А я у меня один. И у вас другого меня не будет. И с моей точки зрения – с точки зрения пальмы или пылинки, зачем-то наделенной здравым смыслом, – это жестоко и неумно. И обидно. Фантазия пусть подслащивает эту обиду литературой, философией, религией. А Здравый Смысл предпочитает асимметричный ответ, а именно – финиковую.
В жизни трезвым я не был, и к богу на суд
В Судный день меня пьяного принесут!
До зари я лобзаю любезную чашу,
Обнимаю за шею любезный сосуд.
Вообще-то никто не видел Хайяма пьяным. Он, может быть, и не прикасался к спиртному, и все свои застолья сочинил – как Бунин приключения в темных аллеях.
Кстати, Хайям тоже толкует о приключениях, но как бы на уровне теоретических рекомендаций:
С той, чей стан – кипарис, а уста – словно лал,
В сад любви удались и наполни бокал,
Пока рок неминуемый, волк ненасытный,
Эту плоть, как рубашку, с тебя не сорвал!
Тотчас виден геометр, мастер уравнений: задери девушке рубашку, пока с тебя не сорвали тело. И астроном, автор календаря – лучшего, говорят, в мире (а впрочем, ненужного): тут секунда в космической цене.

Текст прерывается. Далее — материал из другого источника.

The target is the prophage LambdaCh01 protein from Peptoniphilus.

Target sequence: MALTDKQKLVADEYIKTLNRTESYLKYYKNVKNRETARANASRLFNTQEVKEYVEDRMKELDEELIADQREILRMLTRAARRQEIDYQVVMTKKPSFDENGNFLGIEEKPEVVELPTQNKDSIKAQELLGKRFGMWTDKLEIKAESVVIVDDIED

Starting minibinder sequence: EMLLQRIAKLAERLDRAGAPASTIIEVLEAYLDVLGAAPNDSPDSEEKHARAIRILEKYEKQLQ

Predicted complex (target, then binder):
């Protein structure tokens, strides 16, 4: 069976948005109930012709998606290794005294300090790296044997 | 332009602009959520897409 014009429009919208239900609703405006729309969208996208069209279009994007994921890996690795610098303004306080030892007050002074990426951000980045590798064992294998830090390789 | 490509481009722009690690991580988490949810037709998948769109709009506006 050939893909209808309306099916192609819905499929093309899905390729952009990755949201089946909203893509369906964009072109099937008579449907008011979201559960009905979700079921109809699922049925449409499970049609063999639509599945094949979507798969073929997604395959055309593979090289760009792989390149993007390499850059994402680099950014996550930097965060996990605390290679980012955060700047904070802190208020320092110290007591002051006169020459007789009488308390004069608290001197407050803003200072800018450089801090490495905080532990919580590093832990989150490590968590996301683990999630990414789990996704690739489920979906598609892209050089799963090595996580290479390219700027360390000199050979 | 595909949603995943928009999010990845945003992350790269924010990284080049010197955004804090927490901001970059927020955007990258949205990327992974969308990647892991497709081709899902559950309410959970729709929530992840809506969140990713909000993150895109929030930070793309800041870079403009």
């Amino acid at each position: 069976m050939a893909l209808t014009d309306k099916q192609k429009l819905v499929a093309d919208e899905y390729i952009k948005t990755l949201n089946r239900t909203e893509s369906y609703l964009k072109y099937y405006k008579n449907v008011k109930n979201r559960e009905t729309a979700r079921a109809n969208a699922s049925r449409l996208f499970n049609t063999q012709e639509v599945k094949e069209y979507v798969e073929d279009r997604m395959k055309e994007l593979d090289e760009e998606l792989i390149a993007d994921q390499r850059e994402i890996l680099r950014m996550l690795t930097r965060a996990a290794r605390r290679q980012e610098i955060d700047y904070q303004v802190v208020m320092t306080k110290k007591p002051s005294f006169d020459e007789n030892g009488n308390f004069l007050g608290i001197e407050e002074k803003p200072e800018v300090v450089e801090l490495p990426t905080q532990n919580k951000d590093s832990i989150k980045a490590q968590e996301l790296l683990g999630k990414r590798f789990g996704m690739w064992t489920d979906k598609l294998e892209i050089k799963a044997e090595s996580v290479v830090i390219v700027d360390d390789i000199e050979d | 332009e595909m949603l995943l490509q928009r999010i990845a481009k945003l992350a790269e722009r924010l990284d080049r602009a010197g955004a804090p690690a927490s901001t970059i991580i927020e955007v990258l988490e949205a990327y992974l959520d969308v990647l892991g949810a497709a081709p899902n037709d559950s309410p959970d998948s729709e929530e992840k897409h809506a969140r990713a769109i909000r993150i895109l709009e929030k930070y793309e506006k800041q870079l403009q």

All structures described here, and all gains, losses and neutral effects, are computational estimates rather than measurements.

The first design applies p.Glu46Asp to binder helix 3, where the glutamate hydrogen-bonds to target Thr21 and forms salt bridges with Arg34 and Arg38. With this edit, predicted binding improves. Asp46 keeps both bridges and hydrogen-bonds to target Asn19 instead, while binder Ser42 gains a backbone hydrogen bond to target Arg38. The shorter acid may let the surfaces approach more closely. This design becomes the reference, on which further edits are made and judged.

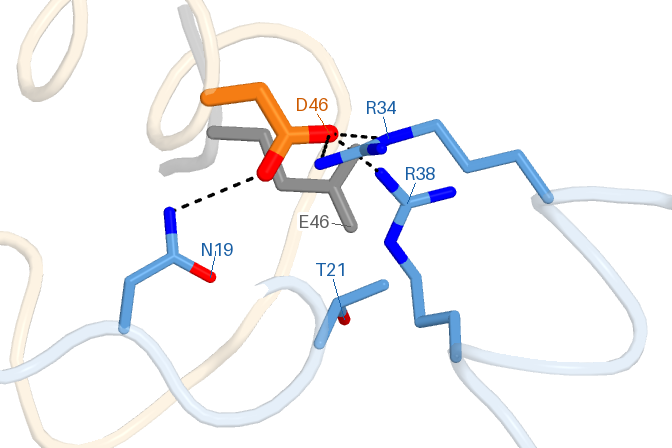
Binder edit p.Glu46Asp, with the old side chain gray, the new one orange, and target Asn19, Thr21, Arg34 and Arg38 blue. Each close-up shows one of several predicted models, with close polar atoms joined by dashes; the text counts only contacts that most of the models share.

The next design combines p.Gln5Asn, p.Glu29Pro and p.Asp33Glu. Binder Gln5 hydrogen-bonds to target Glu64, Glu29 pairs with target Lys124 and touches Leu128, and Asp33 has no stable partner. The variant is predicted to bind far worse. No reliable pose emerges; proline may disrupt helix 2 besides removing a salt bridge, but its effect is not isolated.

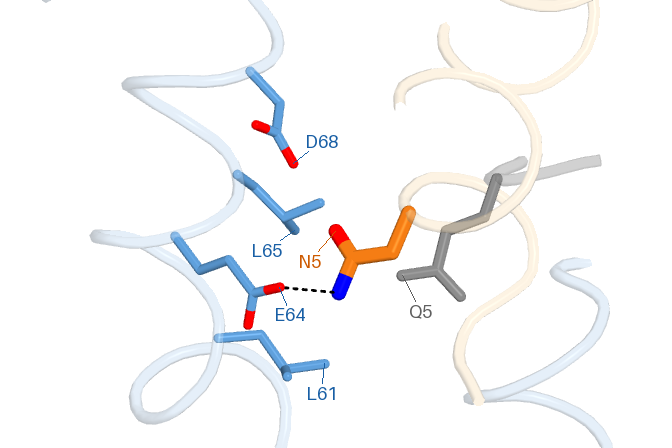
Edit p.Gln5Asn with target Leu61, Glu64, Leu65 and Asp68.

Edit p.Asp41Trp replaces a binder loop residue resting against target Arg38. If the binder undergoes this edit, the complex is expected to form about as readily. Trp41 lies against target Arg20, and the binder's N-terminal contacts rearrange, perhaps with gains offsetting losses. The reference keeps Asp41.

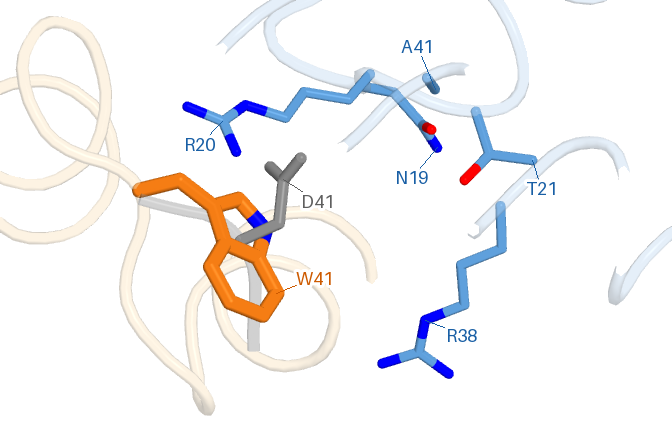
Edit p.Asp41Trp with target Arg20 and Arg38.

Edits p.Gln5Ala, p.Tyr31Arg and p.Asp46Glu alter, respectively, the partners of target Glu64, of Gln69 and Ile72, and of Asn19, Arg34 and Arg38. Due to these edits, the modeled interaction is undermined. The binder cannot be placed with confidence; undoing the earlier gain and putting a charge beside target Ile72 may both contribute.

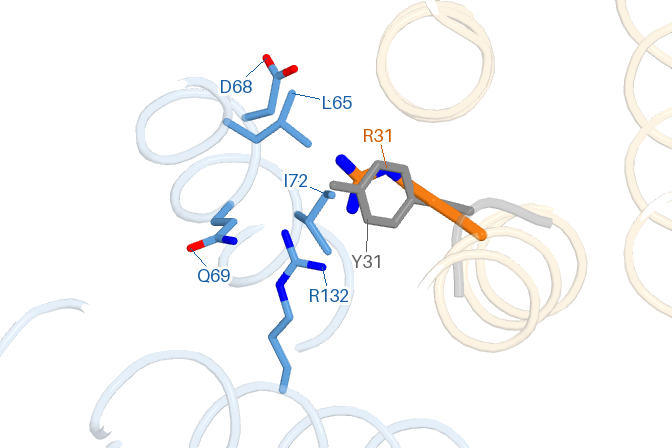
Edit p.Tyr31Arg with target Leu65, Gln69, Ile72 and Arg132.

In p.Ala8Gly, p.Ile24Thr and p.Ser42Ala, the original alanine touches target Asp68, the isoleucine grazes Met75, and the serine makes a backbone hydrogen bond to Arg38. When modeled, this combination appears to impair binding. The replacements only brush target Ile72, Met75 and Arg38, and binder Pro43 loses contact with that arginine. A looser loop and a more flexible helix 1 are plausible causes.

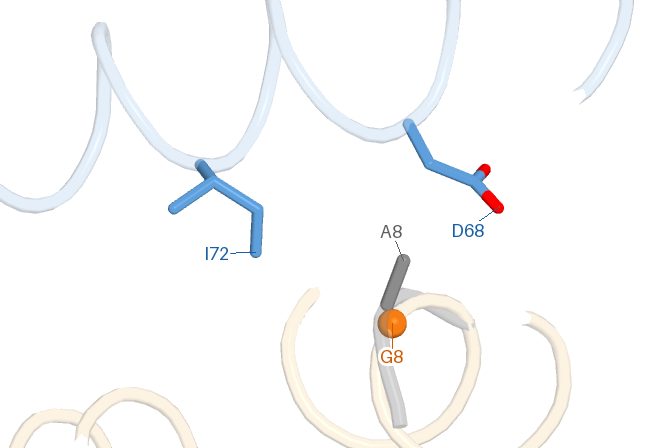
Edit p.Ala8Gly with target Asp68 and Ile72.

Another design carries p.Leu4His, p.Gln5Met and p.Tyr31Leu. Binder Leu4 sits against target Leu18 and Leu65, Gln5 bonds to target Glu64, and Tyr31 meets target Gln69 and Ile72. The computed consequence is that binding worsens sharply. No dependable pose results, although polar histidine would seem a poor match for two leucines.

Брось молиться, неси нам вина, богомол,
Разобьем свою добрую славу об пол.
Все равно ты судьбу за подол не ухватишь —
Ухвати хоть красавицу за подол!
И видно также, что не красавицы у него на уме. Живи он столетием раньше да попади ко двору Владимира Красное Солнышко – была бы сейчас Российская Федерация крупнейшим мусульманским государством. Ведь только и не понравился в исламе нашему равноапостольному – безусловный запрет на вино. Так он и отрезал в 986 году исламским богословам: ваша религия для нас неприемлема, поскольку осуждает веселие Руси. Омар Хайям полюбился бы великому князю. Вдвоем они сочинили бы, пожалуй, славную веру, и она завоевала бы весь мир.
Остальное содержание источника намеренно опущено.